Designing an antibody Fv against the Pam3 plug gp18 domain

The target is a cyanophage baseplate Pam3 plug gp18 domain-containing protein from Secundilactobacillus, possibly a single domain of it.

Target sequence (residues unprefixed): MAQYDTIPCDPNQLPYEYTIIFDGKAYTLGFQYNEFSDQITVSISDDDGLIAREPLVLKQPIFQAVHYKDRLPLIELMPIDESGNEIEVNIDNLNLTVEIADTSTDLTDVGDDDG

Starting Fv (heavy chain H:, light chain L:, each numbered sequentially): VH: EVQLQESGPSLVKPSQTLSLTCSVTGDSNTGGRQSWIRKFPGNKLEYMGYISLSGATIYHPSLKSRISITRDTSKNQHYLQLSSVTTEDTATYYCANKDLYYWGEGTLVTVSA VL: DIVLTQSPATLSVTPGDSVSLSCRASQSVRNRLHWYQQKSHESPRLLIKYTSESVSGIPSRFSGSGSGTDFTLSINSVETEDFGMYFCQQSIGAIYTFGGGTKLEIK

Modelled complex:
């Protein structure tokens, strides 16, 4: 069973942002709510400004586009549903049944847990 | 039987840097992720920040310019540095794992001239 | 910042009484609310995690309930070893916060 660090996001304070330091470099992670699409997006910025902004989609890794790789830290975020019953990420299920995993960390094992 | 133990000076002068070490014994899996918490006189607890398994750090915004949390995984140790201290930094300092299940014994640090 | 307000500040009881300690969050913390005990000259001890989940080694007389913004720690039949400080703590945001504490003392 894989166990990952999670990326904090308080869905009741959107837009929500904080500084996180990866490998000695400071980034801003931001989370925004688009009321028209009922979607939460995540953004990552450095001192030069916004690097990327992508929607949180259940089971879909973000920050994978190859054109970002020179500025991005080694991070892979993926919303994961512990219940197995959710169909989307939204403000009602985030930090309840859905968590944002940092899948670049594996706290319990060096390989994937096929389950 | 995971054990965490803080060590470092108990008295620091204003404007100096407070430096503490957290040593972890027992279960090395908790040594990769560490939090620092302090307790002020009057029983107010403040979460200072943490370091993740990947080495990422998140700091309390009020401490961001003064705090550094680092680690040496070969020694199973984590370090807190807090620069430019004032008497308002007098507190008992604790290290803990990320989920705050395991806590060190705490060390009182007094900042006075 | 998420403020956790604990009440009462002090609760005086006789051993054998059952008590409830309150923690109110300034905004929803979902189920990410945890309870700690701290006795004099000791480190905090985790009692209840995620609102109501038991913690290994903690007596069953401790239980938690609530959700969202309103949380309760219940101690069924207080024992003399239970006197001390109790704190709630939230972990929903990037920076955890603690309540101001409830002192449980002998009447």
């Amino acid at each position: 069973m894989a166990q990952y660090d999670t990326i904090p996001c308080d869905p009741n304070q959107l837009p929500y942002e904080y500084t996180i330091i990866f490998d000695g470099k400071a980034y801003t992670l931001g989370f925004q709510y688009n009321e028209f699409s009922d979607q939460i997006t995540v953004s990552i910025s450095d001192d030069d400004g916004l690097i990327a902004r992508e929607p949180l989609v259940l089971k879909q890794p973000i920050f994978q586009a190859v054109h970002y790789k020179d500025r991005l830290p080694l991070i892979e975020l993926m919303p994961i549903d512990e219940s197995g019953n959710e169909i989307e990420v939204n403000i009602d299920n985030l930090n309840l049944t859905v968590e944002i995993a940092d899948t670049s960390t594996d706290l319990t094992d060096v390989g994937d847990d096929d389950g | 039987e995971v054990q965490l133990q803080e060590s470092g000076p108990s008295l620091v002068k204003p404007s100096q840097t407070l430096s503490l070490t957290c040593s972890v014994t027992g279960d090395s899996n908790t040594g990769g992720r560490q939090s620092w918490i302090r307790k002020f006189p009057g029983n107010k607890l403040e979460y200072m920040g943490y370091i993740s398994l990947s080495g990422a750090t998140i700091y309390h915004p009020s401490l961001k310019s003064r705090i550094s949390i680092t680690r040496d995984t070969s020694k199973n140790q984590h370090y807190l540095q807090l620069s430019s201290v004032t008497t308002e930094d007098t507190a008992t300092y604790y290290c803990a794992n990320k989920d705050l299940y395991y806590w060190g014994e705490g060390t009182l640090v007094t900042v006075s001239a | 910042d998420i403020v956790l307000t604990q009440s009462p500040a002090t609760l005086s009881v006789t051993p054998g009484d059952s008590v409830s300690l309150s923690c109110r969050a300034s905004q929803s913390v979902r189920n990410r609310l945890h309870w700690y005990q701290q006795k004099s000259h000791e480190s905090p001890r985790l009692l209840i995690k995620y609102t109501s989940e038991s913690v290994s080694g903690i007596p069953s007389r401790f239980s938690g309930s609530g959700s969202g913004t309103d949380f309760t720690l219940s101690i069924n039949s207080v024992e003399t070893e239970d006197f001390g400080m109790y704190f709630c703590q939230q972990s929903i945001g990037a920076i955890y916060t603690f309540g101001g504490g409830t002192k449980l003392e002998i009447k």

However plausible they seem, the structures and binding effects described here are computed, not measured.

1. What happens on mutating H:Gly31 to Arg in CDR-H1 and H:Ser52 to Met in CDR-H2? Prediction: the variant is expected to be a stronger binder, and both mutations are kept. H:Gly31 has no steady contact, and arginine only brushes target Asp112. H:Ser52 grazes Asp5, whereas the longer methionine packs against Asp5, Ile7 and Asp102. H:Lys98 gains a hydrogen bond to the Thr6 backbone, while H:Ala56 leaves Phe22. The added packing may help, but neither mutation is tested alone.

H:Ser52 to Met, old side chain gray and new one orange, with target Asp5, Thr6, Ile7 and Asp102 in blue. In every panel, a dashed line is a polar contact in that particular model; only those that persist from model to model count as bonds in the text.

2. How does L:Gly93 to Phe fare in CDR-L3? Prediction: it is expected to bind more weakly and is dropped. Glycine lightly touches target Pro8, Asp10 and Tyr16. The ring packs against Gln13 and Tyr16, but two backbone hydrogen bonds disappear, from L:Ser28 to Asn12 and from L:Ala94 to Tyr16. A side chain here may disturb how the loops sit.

---

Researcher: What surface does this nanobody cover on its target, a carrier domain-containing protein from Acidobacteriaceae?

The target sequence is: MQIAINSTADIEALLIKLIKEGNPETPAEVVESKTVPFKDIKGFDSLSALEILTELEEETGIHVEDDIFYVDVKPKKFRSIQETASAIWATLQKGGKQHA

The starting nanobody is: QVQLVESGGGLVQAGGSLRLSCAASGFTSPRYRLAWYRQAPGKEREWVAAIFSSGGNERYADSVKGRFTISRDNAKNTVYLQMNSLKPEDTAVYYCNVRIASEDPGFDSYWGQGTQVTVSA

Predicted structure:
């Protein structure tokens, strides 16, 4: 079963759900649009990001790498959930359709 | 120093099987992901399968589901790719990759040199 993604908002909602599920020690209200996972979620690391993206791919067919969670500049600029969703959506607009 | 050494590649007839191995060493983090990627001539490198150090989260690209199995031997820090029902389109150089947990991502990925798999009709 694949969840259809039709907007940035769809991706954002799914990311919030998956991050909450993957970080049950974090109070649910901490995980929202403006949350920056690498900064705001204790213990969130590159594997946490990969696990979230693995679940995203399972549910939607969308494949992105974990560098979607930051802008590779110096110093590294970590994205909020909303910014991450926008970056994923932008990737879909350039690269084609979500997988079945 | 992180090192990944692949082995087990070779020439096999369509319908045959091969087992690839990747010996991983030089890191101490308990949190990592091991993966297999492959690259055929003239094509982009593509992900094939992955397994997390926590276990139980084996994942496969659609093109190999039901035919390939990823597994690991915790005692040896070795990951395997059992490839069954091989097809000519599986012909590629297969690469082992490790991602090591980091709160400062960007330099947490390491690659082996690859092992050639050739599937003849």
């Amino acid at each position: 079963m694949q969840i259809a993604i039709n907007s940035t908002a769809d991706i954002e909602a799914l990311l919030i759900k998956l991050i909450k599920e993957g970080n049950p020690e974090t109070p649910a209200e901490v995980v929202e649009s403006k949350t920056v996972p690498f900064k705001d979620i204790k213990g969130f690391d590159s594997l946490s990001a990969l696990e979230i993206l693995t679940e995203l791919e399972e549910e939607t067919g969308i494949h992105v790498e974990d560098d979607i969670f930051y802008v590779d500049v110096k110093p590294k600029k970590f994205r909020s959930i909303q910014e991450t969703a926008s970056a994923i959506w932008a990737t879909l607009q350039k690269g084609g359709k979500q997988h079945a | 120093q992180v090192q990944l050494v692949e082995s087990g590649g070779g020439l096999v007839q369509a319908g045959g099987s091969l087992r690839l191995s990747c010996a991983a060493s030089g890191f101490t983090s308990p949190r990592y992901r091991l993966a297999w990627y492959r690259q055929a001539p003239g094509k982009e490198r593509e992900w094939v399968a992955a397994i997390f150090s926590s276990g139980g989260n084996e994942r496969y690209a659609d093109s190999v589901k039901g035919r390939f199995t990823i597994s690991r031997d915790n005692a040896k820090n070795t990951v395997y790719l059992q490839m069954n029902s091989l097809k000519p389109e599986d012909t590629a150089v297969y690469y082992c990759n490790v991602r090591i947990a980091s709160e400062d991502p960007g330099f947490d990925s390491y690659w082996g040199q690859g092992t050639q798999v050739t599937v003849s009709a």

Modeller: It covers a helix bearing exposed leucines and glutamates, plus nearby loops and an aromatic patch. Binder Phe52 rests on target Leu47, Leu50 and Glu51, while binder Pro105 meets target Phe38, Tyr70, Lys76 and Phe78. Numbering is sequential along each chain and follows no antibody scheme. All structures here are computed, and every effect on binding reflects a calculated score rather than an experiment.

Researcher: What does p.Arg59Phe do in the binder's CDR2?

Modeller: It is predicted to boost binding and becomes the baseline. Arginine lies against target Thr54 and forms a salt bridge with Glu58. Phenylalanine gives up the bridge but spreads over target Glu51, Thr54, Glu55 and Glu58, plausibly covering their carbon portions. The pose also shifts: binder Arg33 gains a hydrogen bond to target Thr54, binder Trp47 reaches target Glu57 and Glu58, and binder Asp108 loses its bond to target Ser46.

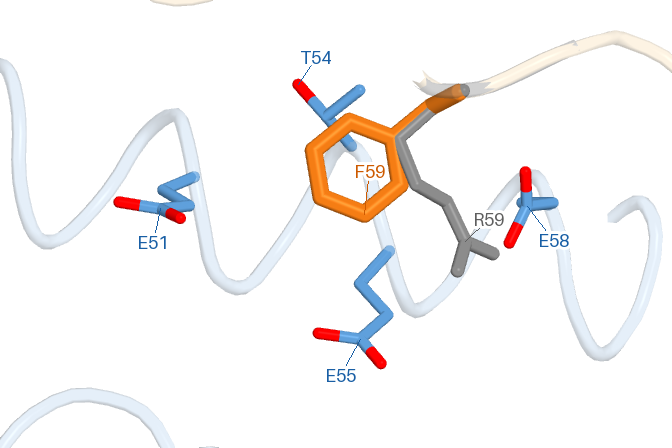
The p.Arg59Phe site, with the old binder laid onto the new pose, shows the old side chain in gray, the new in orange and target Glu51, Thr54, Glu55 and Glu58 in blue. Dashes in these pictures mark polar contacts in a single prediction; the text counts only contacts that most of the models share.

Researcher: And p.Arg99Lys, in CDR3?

> **Assignment**
Out of the material above, gather each line where "blue" appears.

> **Exercise response**
H:Ser52 to Met, old side chain gray and new one orange, with target Asp5, Thr6, Ile7 and Asp102 in blue. In every panel, a dashed line is a polar contact in that particular model; only those that persist from model to model count as bonds in the text.
The p.Arg59Phe site, with the old binder laid onto the new pose, shows the old side chain in gray, the new in orange and target Glu51, Thr54, Glu55 and Glu58 in blue. Dashes in these pictures mark polar contacts in a single prediction; the text counts only contacts that most of the models share.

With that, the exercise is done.